Информант: Что значит, лучше забыть и не говорить? Конкретизируй.
Интервьюер: Просто в некоторых интервью встречается… даже не то что в интервью встречается, я иногда сталкиваюсь с определенной позицией, когда мы разговариваем. Притом что эта позиция была не только у самих блокадников, а у людей, которые родились уже после, у которых родители блокадники, эта тема все равно личная, они говорят, что вот… о каких-то… какие-то вещи я могу там услышать, но о которых я все равно никому не скажу, потому что мне кажется, вернее, кажется им, что это ну негуманно, или о том, что это… с этим соотносить блокаду было бы некорректно, скажем, по отношению к тем, к тем людям, которые там жили.
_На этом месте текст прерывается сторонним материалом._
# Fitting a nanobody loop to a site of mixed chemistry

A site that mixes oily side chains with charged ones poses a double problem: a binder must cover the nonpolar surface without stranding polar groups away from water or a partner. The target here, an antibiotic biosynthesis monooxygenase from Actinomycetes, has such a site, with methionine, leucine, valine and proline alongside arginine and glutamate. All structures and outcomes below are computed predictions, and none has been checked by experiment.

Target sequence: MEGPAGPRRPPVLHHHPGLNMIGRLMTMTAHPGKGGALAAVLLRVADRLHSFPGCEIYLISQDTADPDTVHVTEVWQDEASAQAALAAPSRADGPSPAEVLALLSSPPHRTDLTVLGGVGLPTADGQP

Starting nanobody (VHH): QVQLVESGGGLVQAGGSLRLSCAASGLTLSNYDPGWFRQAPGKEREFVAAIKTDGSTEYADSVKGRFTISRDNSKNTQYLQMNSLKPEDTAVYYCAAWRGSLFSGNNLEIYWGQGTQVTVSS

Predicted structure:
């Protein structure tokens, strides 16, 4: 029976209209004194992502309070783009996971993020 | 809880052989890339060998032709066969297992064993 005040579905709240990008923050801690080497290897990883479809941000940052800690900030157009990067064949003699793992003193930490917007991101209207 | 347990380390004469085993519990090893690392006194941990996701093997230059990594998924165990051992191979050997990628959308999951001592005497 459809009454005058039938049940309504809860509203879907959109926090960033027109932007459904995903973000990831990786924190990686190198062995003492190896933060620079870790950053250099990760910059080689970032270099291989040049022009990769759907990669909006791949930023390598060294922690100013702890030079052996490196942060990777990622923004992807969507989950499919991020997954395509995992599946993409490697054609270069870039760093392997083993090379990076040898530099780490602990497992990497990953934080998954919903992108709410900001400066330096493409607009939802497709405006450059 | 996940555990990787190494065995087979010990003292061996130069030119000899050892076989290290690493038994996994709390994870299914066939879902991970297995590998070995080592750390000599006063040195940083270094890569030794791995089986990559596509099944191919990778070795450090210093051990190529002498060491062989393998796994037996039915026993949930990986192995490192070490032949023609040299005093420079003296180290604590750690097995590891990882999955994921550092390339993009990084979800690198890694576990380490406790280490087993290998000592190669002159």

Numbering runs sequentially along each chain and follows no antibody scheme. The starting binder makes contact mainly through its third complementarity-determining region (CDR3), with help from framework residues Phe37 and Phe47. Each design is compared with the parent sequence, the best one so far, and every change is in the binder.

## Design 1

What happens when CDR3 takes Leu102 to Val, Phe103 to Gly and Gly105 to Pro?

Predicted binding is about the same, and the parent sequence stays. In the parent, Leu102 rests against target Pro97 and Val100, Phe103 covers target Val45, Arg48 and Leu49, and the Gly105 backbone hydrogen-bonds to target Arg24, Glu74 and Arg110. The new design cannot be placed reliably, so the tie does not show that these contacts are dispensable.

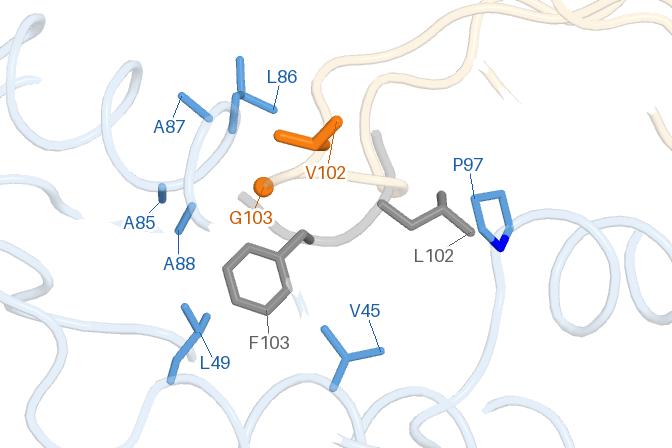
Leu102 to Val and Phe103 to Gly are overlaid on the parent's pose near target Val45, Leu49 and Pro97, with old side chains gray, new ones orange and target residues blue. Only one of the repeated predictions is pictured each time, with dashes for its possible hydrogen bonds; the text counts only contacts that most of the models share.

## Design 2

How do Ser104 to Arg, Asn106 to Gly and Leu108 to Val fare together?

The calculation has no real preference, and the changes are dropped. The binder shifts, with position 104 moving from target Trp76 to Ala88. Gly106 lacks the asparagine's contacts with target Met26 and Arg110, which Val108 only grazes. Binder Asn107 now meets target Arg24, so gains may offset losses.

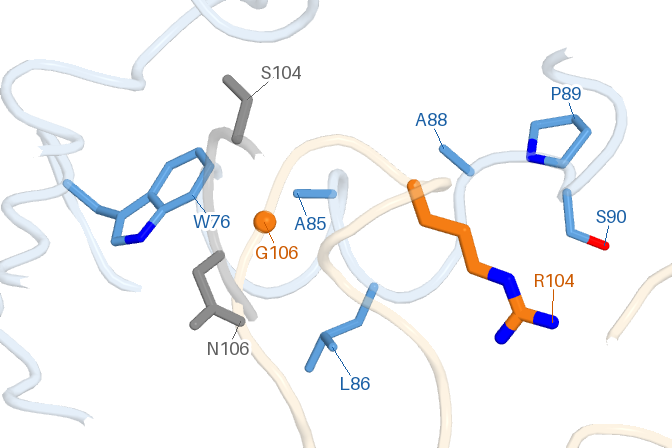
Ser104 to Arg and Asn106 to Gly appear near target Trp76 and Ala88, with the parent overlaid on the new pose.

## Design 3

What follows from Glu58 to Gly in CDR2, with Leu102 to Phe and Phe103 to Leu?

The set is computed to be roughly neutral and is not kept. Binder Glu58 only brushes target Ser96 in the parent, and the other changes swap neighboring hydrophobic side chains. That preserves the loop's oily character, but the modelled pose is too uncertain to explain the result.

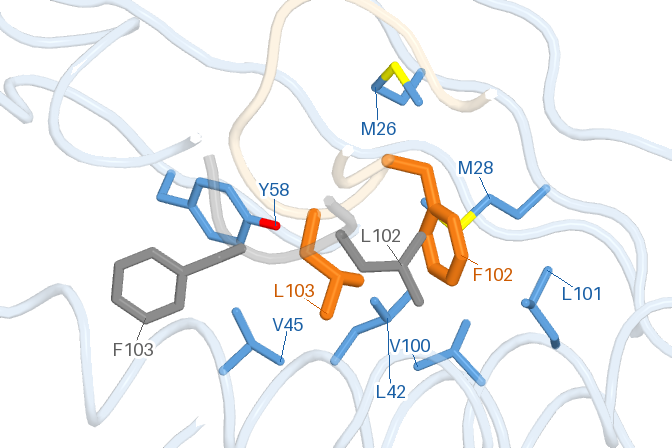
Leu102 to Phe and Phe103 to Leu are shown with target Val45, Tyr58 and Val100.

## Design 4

Вот есть какие-то вещи, которые вот именно в этом отношении, которые… И нужно ли вообще как-то исключать эти вещи, или все-таки это, ну должна быть полная картина?
Информант: Просто многие вещи, особенно темы, которые там относятся к голоду, каннибализму, хождению по головам, то есть такие вот темы, которые граничат с «клюквой» либо мы получим доказательство, что это было, либо мы их зачисляем в мифы. А до тех пор они как бы висят в воздухе, и непонятно, что, что с ними делать. Да, они могли бы войти в общую картину блокады, но, видимо, с примечанием, что это может быть мифом. Или, а это может быть и правдой, но доказательства какие-то. Это одна сторона. То есть войти в картину может все, только с разным комментарием. Как бы. А другое какие-то вот случаи, когда люди не выдерживали или ломались, начинали там какие-то гадости делать. Естественно, это тоже должно было войти в общую картину с оговоркой, видимо, с какой-то. Что… такие вот были условия. Вот так себя люди вели. Это, понятно, их не извиняет, но является просто показателем того что, в чем вообще вот город существовал. То есть ну просто, чтобы… внести какую-то дополнительную ясность.
Интервьюер: Рассказывали ли вы о блокаде своим детям?
Информант: Ну только сейчас рассказываю. Больше о войне. Но о войне, собственно, потому что у меня ребеночек в возрасте как раз нежном с трех до четырех там с небольшим лет провел в довольно военизированной и идеологизированной стране, когда она сказала, что «возьму в руки автомат и всех врагов перестреляю!», года в четыре, я поняла, что надо рвать когти! Но было замечательно. Мы оттуда уезжали на День памяти солдат павших, который там праздновался с невероятным размахом.